**REQUIRED ACTION**
The output must consist only of the lines from the one with "E9->N beside target" through the end of the listing, restated exactly and free of pictures.
----
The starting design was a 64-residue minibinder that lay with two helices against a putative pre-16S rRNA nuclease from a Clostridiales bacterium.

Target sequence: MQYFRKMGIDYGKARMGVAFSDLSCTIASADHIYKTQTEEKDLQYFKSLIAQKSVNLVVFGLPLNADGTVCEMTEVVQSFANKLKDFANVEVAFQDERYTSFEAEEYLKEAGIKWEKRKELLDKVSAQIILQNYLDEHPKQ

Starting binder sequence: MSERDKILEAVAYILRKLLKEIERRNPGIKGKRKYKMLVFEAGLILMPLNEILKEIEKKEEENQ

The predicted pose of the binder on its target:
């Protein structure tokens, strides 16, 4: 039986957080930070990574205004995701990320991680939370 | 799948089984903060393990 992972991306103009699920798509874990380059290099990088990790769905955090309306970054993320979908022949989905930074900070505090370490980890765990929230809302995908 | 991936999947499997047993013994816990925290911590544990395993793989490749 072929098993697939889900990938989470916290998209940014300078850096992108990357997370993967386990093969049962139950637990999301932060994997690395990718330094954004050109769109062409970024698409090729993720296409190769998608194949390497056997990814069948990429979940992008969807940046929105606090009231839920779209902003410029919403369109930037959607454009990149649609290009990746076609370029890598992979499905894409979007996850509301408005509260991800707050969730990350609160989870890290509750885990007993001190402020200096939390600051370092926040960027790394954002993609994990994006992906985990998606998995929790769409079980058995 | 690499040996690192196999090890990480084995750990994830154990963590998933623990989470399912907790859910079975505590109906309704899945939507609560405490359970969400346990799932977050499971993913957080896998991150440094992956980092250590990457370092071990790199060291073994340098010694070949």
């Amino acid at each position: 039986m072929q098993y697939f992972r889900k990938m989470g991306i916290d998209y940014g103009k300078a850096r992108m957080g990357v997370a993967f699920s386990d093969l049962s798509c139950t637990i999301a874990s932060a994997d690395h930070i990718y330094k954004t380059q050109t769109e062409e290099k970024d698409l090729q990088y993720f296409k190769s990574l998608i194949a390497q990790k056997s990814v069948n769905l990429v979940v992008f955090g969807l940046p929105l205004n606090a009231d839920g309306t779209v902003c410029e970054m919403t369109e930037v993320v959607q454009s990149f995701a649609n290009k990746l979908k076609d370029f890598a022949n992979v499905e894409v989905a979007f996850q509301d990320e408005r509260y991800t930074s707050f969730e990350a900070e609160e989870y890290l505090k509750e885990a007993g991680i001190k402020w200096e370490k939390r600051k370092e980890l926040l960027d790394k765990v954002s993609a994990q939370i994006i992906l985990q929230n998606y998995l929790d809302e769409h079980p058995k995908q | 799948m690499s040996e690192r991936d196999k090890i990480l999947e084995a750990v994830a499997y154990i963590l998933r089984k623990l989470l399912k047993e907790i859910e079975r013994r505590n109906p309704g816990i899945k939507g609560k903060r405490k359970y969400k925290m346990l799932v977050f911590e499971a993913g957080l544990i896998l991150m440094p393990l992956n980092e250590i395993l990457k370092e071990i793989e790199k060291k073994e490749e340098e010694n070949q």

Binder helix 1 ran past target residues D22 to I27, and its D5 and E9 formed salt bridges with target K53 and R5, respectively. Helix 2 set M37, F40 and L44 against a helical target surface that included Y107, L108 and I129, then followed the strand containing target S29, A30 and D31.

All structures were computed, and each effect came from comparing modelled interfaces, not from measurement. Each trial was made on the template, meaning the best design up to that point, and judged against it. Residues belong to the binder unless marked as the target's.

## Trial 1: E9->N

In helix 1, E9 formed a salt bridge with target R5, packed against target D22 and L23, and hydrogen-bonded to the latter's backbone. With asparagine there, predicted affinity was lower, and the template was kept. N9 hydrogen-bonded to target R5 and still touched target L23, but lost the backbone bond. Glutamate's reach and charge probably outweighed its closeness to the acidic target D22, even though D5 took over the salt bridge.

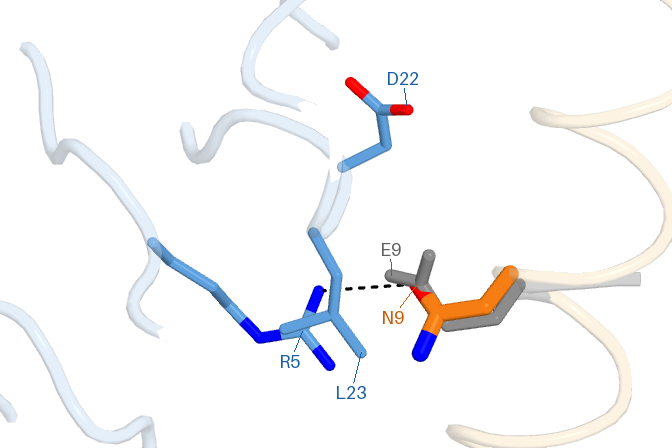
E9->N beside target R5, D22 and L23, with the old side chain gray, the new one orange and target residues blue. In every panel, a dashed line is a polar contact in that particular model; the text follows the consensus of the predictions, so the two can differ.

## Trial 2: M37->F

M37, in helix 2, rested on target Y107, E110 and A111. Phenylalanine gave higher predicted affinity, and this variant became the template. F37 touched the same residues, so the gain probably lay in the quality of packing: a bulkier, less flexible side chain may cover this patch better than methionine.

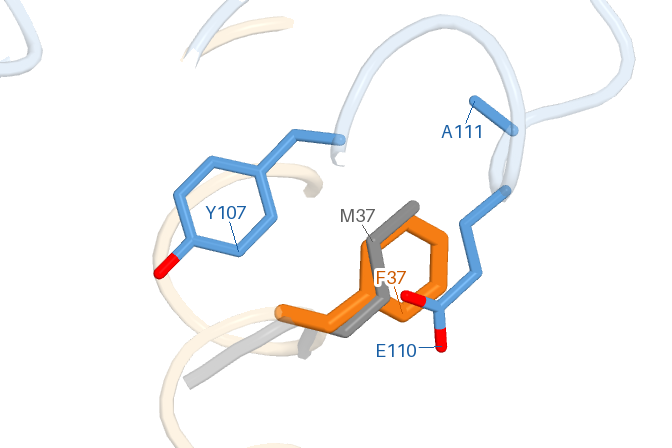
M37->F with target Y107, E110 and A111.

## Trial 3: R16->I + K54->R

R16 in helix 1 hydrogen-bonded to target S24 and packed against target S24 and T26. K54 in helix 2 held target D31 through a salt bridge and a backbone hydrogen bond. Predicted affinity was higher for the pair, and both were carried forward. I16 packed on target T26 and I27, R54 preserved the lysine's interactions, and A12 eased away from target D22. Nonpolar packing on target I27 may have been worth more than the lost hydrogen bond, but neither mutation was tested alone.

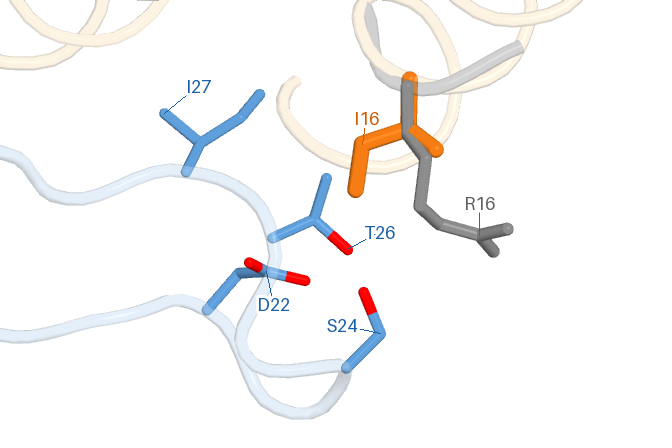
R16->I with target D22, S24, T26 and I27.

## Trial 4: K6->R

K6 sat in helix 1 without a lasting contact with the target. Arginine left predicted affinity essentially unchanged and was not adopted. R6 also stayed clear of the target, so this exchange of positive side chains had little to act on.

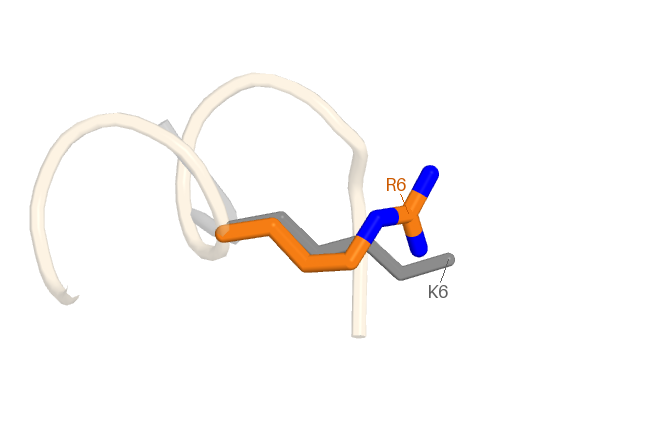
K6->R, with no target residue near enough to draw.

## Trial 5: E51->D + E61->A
----
**REPLY TO THE TASK**
E9->N beside target R5, D22 and L23, with the old side chain gray, the new one orange and target residues blue. In every panel, a dashed line is a polar contact in that particular model; the text follows the consensus of the predictions, so the two can differ.

## Trial 2: M37->F

M37, in helix 2, rested on target Y107, E110 and A111. Phenylalanine gave higher predicted affinity, and this variant became the template. F37 touched the same residues, so the gain probably lay in the quality of packing: a bulkier, less flexible side chain may cover this patch better than methionine.

M37->F with target Y107, E110 and A111.

## Trial 3: R16->I + K54->R

R16 in helix 1 hydrogen-bonded to target S24 and packed against target S24 and T26. K54 in helix 2 held target D31 through a salt bridge and a backbone hydrogen bond. Predicted affinity was higher for the pair, and both were carried forward. I16 packed on target T26 and I27, R54 preserved the lysine's interactions, and A12 eased away from target D22. Nonpolar packing on target I27 may have been worth more than the lost hydrogen bond, but neither mutation was tested alone.

R16->I with target D22, S24, T26 and I27.

## Trial 4: K6->R

K6 sat in helix 1 without a lasting contact with the target. Arginine left predicted affinity essentially unchanged and was not adopted. R6 also stayed clear of the target, so this exchange of positive side chains had little to act on.

K6->R, with no target residue near enough to draw.

## Trial 5: E51->D + E61->A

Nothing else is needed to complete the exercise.